## WHAT YOU WILL DO
Select and reproduce each line of the listing below that bears the string "which".

## GIVEN DATA

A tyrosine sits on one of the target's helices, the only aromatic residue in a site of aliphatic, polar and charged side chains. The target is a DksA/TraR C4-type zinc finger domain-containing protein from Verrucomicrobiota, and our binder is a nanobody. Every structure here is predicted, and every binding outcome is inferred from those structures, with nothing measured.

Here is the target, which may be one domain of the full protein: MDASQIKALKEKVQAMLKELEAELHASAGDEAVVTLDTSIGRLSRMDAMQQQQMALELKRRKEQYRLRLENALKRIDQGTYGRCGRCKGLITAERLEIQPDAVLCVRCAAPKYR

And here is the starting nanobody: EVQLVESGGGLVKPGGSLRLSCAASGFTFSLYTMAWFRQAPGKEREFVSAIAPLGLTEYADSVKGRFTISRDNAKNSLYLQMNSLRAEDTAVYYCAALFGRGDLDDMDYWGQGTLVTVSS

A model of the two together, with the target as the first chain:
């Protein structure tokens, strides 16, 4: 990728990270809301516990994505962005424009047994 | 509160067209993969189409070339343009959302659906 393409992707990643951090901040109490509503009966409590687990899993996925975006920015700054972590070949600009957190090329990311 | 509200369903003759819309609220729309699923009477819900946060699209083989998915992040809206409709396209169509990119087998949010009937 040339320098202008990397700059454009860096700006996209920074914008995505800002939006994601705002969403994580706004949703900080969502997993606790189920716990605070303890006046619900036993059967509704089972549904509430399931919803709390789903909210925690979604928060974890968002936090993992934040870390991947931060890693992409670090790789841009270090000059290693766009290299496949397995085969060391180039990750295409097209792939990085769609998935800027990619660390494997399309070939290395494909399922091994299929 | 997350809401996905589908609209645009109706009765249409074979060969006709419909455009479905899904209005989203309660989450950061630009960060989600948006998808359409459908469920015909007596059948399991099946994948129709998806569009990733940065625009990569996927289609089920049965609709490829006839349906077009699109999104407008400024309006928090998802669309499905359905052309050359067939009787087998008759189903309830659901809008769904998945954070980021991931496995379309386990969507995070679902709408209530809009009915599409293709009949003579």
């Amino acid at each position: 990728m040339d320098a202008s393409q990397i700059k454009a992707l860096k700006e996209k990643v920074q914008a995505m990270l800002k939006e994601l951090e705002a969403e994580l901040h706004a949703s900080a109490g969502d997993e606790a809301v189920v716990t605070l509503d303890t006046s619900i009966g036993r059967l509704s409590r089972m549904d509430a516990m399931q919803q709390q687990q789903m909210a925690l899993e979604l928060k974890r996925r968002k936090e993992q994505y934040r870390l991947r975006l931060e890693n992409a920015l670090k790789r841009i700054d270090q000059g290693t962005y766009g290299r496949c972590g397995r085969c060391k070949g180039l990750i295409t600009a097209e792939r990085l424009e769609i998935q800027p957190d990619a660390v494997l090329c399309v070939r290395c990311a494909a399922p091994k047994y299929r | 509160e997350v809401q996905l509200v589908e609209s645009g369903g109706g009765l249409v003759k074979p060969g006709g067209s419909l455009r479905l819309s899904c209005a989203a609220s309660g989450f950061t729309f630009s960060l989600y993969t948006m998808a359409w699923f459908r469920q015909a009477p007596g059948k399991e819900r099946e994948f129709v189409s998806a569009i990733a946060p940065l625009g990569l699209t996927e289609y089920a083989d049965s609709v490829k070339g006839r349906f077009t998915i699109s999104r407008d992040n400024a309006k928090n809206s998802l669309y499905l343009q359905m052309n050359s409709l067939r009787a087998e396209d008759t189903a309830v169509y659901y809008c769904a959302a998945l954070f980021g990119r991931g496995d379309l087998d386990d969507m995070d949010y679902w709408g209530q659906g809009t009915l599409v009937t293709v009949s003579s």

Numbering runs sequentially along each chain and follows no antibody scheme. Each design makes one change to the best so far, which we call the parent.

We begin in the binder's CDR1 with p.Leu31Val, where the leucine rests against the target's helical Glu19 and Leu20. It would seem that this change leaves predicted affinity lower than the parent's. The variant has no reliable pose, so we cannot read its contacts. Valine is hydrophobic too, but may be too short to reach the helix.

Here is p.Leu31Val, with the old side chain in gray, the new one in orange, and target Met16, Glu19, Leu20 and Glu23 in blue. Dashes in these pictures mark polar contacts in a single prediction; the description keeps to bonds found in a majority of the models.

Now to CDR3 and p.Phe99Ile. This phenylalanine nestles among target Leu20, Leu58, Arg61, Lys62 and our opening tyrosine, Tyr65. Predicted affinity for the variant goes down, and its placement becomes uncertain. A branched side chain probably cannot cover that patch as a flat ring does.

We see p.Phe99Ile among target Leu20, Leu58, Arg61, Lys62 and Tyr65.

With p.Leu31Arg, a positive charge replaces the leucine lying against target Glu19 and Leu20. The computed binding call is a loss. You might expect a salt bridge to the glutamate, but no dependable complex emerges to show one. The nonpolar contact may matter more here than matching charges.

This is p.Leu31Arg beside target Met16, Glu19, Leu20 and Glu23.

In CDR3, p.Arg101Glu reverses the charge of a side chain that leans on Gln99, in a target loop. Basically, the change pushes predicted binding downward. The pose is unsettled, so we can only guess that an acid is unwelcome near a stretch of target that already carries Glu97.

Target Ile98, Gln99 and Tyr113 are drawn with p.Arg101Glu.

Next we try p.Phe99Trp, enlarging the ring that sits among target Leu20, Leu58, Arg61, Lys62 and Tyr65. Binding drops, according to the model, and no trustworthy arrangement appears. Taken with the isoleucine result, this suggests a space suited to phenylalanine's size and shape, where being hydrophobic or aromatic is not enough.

## RESULT OF THE EXERCISE
Here is the target, which may be one domain of the full protein: MDASQIKALKEKVQAMLKELEAELHASAGDEAVVTLDTSIGRLSRMDAMQQQQMALELKRRKEQYRLRLENALKRIDQGTYGRCGRCKGLITAERLEIQPDAVLCVRCAAPKYR
Numbering runs sequentially along each chain and follows no antibody scheme. Each design makes one change to the best so far, which we call the parent.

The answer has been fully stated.